As bacteriophages are themselves “alive”, they can co-evolve with the bacteria and adapt to most resistance that would appear when using chemicals or antibiotics.
Source: Britannica
Bacteriophages are also known to work even in hostile environments, like salty water, high temperature, or extreme pH. So they might be a perfect option for killing bacteria in shale-produced water.
Bacteriophages To Clean Waste Water
Researchers at the University of Texas and Universidad Nacional Pedro Henríquez Ureña in the Dominican Republic have investigated the potential of bacteriophages against Pseudomonas aeruginosa and Bacillus megaterium. The two bacteria were chosen for their contribution to problems in shale water processing and for the commercial availability of bacteriophages targeting them.
The researchers demonstrated that in the presence of phages, P. aeruginosa failed to proliferate in the wastewater. For B. megaterium, a mix of 2 phage species called Slash and Palmer has proven to be more effective than a single phage treatment to eliminate the bacteria.
Future Progress with Bacteriophages
In order for this solution to become more widely adopted, mass production of the phages and protocol to incorporate them in shale wastewater processing are needed.
Another limitation is that each bacteriophage is very specific to a bacterial species, so targeting other bacteria will require a larger phage bank and more commercially available phages than currently available.
In any case, this proves the potential for a biological option in processing shale-produced water, greatly reducing the need for polluting and energy-intensive chemical treatment.
Bacteriophages Companies
Many companies are working on bacteriophage technology, but only a few are publicly traded.
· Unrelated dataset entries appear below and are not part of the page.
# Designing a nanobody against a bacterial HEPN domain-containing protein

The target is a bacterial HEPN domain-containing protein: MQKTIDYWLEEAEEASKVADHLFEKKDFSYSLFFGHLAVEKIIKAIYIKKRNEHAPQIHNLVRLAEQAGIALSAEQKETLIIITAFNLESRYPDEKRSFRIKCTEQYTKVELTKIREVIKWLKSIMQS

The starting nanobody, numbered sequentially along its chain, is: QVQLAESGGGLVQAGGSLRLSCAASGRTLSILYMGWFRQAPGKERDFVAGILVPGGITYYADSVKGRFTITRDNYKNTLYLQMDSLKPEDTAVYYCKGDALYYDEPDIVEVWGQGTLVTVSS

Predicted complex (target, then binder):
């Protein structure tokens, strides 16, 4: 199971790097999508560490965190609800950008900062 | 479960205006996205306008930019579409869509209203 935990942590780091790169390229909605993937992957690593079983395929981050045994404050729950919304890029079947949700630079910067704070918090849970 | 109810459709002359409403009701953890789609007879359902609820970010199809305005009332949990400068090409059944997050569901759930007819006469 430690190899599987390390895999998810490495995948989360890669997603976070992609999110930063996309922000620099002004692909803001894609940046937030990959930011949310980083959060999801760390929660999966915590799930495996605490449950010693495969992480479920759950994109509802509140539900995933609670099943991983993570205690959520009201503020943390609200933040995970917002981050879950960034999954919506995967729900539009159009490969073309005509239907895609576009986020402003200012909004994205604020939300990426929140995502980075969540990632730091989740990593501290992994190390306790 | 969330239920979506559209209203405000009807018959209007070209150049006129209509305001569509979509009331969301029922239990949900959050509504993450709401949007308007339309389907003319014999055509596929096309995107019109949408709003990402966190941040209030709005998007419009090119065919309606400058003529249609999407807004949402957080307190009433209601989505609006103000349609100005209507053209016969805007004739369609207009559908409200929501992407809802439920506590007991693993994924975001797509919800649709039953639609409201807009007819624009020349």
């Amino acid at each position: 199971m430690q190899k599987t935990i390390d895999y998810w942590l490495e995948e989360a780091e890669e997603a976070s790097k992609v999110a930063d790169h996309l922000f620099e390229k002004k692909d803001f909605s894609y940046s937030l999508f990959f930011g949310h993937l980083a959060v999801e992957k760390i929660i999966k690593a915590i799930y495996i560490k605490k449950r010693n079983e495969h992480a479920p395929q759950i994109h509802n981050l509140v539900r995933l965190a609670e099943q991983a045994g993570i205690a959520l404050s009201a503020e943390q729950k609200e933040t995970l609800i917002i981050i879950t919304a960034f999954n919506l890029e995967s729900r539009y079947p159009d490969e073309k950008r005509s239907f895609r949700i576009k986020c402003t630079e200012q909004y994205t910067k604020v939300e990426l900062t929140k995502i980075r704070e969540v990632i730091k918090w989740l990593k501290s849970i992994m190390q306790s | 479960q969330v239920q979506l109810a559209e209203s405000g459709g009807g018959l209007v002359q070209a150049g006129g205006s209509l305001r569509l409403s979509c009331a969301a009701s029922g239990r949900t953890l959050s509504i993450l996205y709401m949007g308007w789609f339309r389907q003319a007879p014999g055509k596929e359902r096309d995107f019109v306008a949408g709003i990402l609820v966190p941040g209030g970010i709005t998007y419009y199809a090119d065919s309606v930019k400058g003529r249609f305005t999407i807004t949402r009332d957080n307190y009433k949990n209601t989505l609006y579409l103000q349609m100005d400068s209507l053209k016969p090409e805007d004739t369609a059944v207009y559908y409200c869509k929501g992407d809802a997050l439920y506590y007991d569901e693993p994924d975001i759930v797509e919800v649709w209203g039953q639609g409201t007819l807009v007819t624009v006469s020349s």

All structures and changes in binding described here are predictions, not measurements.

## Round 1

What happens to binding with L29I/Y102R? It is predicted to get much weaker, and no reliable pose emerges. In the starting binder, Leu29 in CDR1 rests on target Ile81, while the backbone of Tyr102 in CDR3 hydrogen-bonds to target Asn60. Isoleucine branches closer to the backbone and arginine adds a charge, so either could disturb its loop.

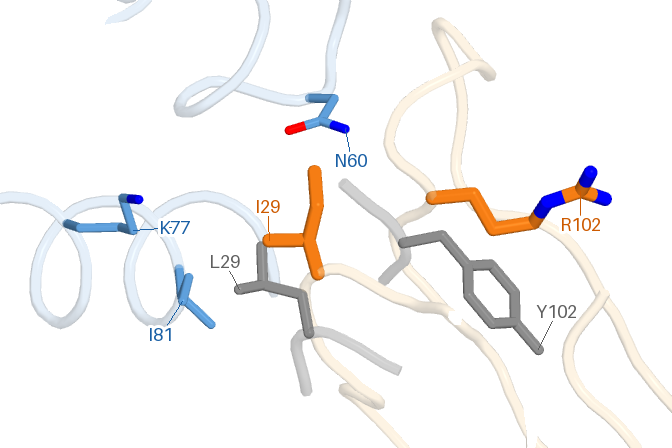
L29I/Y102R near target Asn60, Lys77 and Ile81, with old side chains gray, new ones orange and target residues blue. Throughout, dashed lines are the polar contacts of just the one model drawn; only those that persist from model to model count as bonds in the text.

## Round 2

Most are focused on therapeutic applications, as these tend to be a much more profitable market, although also one facing much stricter regulations.
Source: Pharmaceutical Technology
1. BiomX
BiomX is a bacteriophage company focused on treating antibiotic-resistant infections related to cystic fibrosis and Staphylococcus aureus infections in diabetic foot osteomyelitis (DFO).
There are 17,000 cystic fibrosis patients in the US and Western Europe with chronic PsA infections, creating a potential commercial opportunity of $1.6 billion worldwide.
DFO is the cause of the majority of 160K lower limb amputations in diabetic patients annually in the US, creating a potential commercial opportunity of $2 billion worldwide.
Source: Biomx
In March 2024, it merged with its competitor Adaptive Phage Therapeutics, giving it 2 products in phase II of clinical trials, with results expected in 2025.
Source: Biomx
Initial clinical results have been promising, including penetration of biofilms (the key problem in DFO treatment failures) and a good safety profile, as well as no development of resistance by the bacteria.
BiomX is also looking at treatment for skin infections (atopic dermatitis), with research still in the pre-clinical stage.
2. PHAXIAM Therapeutics (PHXM.PA)
France-based Phaxiam is the result of the merger in June 2023 of phage-focused companies Pherecydes Pharma and Erytech Pharma.
The company pipeline is focused on bacteria also targeted by BiomX, Staphylococcus aureus, and Pseudomonas aeruginosa, as well as Escherichia coli.
Most of the phase 2 clinical trials are expected to be launched in 2025.
Source: Phaxiam
The company’s R&D pipeline seems promising, but the decline in stock price over the last few years indicates investors’ concerns regarding its financial stability. In April 2024, it announced having a cash runway going only into September 2024, and is “Reviewing options to further extend cash runway”.